Cuando paseo por dentro del jardín las sensaciones no son las mismas: son también interesantes, aunque siempre muy distintas a las que siento desde aquí, a vista de pájaro que vuela a unos treinta metros de altura.

Este jardín se construyó a mediados del siglo XIX para ser habitado por una familia, y tiene los recorridos y la lógica propios de ese uso: una parte clásica y estructurada, con arbustos de recorte y esculturas mitológicas, tiene acceso frontal desde el vestíbulo de entrada, y se ofrece como magnífica vista desde el piso superior del palacete; incluye una galería metálica cubierta de bougainvillea y una rosaleda. Al patio, lugar con mucho encanto y dimensiones domésticas, se accede por la parte derecha del mismo vestíbulo; este patio es la antesala de la zona más boscosa del jardín, que contiene una balsa de grandes dimensiones rodeada de altos árboles. Por último, la  montañita con gruta, de carácter romántico, formando el fondo escénico. Las demás partes, anexas a este esquema, se ampliaron cuando se convirtió en jardín público.
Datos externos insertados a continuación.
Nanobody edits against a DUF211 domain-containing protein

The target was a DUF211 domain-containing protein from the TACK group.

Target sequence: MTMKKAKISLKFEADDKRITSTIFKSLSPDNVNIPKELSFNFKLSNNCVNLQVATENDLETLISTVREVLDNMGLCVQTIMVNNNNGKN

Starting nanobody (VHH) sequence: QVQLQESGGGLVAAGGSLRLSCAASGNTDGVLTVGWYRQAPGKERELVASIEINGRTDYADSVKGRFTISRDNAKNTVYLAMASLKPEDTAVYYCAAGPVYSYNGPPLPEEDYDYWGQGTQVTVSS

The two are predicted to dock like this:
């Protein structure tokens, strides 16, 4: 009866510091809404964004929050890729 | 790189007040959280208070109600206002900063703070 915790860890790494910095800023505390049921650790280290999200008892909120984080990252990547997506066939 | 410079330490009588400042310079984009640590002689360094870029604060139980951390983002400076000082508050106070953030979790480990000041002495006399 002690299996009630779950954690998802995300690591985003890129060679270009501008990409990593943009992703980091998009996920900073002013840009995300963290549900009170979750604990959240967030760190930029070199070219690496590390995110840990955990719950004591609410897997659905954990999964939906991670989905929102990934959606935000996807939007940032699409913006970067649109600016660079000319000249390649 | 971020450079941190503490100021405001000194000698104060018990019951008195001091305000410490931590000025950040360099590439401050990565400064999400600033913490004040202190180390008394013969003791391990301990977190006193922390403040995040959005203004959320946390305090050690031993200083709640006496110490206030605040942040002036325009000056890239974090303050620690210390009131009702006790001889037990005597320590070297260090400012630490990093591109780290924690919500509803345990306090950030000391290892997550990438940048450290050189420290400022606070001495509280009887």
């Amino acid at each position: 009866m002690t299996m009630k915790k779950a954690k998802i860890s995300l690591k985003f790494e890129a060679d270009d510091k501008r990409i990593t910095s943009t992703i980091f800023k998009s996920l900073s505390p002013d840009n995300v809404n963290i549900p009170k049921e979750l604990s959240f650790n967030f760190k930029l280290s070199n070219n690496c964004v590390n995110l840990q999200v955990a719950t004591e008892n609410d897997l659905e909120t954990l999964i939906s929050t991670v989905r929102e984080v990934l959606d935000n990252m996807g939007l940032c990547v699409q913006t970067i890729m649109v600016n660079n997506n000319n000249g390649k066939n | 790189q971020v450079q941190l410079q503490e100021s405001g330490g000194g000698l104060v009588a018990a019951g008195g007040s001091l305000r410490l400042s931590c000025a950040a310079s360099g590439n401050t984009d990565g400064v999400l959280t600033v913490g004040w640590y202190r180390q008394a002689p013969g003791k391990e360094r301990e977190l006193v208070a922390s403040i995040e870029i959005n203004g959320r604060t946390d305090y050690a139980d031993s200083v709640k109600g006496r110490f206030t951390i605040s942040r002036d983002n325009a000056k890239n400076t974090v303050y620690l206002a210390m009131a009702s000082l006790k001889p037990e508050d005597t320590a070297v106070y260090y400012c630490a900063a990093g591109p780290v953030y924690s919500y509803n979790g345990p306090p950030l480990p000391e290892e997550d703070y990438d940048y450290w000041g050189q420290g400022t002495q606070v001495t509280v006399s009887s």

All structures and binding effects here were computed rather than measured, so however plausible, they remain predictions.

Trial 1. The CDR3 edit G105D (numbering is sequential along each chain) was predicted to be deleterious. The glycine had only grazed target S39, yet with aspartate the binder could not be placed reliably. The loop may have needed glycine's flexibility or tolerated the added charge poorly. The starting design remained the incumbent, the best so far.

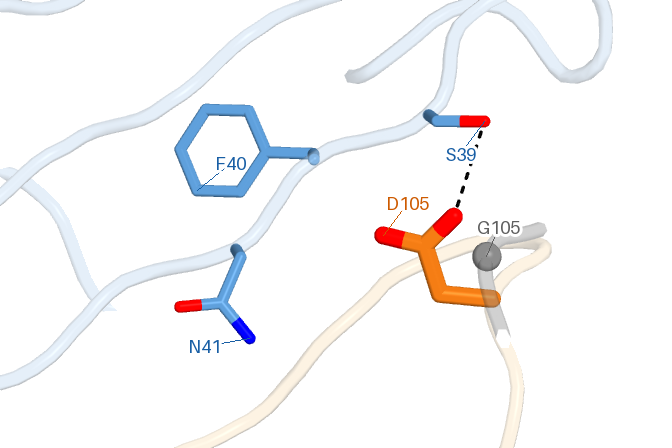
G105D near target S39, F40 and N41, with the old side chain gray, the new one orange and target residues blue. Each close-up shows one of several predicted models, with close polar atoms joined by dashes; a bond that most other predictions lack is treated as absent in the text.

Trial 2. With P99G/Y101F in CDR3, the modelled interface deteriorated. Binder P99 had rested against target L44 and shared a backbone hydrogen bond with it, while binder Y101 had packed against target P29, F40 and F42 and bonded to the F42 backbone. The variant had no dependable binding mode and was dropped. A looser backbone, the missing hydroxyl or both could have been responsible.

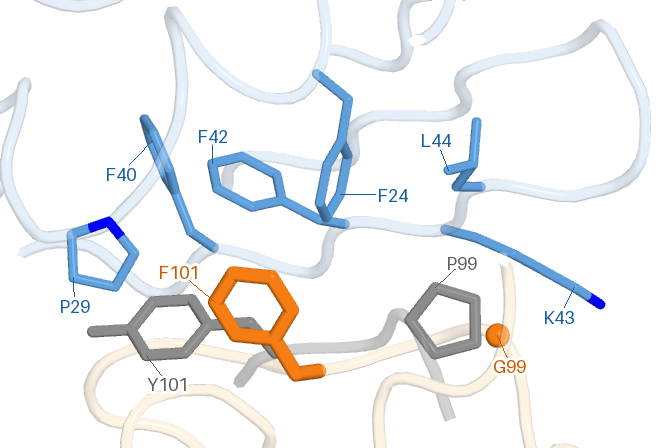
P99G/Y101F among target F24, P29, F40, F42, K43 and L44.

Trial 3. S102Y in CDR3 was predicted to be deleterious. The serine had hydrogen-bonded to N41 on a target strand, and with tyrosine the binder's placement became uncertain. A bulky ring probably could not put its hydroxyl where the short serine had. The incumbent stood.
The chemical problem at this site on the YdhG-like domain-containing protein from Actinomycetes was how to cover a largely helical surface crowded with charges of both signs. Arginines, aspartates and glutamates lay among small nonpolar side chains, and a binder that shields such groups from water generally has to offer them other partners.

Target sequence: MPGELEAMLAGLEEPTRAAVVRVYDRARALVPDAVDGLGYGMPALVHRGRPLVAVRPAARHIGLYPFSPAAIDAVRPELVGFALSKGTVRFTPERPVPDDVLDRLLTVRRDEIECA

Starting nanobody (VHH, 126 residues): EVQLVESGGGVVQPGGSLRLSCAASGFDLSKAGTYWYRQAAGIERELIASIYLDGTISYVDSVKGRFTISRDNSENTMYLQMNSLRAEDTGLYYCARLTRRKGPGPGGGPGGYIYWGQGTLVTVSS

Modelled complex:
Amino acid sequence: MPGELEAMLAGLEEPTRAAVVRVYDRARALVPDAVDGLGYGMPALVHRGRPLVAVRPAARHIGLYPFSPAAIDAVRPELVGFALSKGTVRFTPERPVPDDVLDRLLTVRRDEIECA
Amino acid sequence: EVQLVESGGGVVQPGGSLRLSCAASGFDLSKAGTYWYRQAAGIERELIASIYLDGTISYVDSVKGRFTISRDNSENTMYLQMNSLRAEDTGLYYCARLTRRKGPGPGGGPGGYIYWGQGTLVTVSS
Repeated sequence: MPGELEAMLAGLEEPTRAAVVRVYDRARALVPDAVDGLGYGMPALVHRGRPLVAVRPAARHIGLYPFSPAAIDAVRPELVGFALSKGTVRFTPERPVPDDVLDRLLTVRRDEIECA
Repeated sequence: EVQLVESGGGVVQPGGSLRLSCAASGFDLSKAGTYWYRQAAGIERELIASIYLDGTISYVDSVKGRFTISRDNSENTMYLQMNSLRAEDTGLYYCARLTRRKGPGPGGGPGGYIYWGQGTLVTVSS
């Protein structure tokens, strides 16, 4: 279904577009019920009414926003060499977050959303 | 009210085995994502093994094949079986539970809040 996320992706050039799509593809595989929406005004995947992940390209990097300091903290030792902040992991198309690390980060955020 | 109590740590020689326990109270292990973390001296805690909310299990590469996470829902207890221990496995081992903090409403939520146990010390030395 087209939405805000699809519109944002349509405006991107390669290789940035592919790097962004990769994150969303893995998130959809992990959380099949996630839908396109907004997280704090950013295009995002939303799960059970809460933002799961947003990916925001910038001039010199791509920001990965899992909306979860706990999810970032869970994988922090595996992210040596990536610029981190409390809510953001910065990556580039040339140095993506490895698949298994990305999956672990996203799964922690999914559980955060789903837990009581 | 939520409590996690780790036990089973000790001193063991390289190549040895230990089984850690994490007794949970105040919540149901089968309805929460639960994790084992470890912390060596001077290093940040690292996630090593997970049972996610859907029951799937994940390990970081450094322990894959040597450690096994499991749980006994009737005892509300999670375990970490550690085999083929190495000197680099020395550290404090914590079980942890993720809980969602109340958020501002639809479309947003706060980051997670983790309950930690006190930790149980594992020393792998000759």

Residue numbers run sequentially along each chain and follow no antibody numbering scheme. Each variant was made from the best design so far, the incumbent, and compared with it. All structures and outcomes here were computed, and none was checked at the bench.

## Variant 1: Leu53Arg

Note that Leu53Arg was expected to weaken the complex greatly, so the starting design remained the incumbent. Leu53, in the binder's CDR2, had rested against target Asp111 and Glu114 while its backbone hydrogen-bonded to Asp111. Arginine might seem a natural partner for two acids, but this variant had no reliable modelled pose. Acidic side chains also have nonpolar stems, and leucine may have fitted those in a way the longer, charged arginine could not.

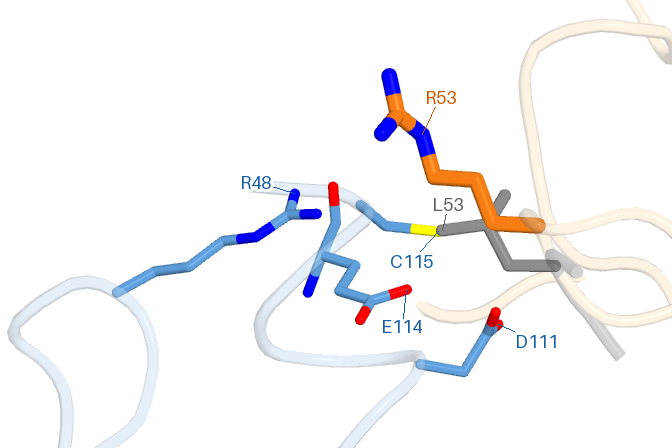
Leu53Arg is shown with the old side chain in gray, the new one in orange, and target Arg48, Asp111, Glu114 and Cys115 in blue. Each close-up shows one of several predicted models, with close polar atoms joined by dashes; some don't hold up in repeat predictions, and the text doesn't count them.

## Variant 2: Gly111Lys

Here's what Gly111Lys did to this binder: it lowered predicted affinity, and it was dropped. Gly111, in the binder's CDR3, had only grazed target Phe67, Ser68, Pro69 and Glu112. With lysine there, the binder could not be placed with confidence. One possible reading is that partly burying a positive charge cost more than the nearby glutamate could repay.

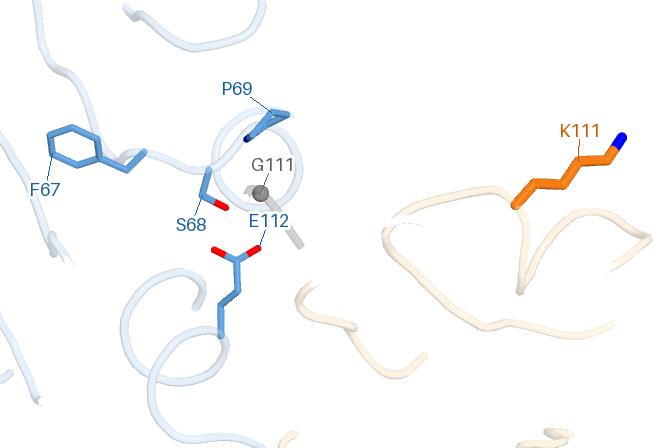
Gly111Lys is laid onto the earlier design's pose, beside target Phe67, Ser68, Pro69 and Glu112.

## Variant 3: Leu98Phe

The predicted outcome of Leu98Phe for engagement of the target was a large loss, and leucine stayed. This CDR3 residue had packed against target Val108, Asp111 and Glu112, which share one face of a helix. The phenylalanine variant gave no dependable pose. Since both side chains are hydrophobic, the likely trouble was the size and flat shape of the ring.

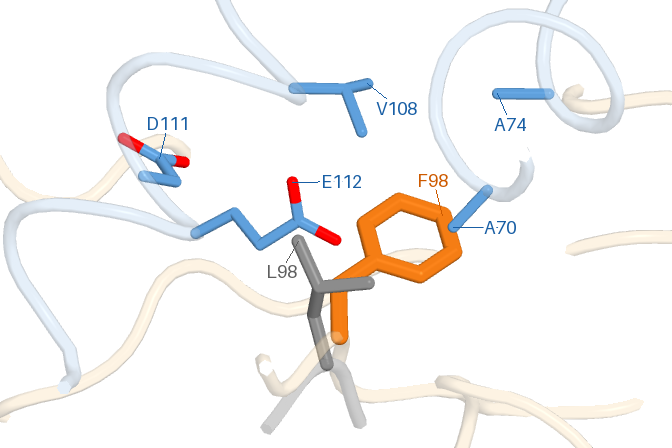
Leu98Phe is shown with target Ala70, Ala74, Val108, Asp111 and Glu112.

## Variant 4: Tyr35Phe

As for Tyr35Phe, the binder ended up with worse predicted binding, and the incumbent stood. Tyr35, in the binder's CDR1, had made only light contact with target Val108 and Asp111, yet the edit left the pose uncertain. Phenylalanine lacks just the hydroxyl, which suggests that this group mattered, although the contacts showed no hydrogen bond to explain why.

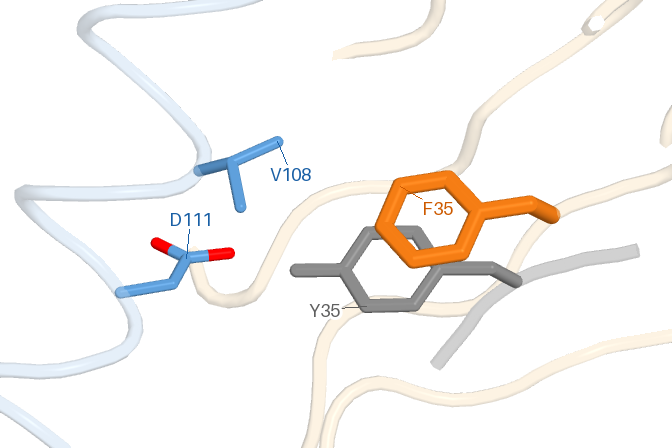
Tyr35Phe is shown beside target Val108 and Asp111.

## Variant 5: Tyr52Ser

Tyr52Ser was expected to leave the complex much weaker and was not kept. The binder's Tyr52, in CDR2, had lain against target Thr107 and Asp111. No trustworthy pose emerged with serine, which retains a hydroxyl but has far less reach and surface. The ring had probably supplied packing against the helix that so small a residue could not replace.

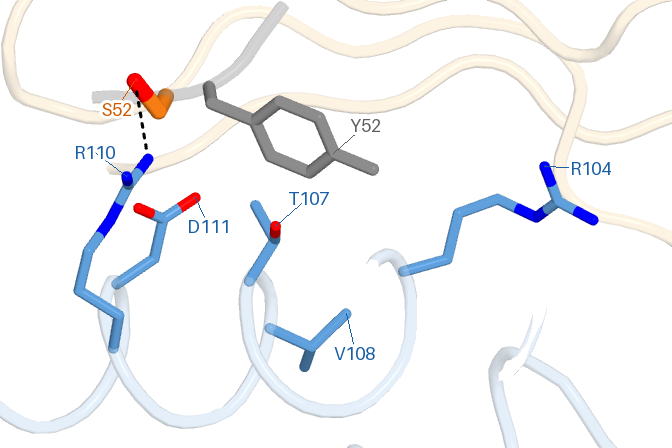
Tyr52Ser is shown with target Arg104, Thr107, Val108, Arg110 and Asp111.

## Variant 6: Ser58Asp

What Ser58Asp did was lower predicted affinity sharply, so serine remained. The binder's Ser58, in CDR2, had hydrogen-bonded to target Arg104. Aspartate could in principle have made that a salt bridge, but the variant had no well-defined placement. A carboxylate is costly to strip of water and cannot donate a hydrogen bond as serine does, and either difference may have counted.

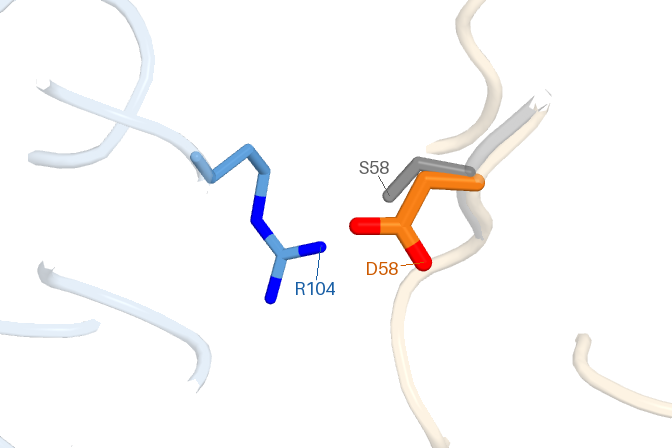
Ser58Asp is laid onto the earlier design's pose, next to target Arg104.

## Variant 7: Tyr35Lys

Hoy es uno de esos días quietos, de sol fuerte; la calma del jardín sólo se ve perturbada por  el vuelo de los pájaros de copa a copa de los árboles y por el paso de algún que otro visitante tranquilo que puedo intuir, porque desde aquí entreveo los colores de sus ropas en movimiento.
Es un sábado, y supongo que más tarde habrá alguna boda. El  palacete del jardín –que en otro tiempo fue residencia de verano de un rico valenciano que hizo fortuna con el comercio de la seda– se utiliza actualmente  para celebrar bodas civiles. Muchos fines de semana, sobre todo en primavera, se reúnen aquí los novios con sus familiares e invitados y el jardín adquiere un aspecto festivo que lo hace diferente. Hoy aún no han llegado, y la calma que irradia me ha animado a contemplarlo y describir mis sensaciones.
Una de las ventajas que tiene mirar desde mi ventana, es que siempre puedo ver el jardín verde. Su estructura vegetal, sabiamente dispuesta, es principalmente de coníferas: pinos, cipreses, tejos, y alguna palmera.
También los setos bajos son perennes, y esto supone que el jardín nunca ofrece un aspecto de desnudez. Cuando en invierno lo miro, es bello así como está; pero al llegar la primavera empiezan a estallar, unos tras otros, los brotes de los diferentes árboles caducifolios que contiene, provocando llamativos contrastes de color, entre sí y con los perennes.
Todos los verdes distintos ofrecen un espectáculo nuevo y cambiante por días: me parece una belleza. Claro, que el concepto de belleza es relativo: una cosa es más o menos bella en comparación con otras. Y también es cierto que el concepto varía según el tiempo y el lugar. Pero aún así, creo que la armonía entre las distintas zonas de este jardín es, quizás, la parte más importante de su belleza, y la evolución cronológica de la vegetación, los cambios espontáneos que se producen día a día, de manera casi imperceptible, hacen el resto.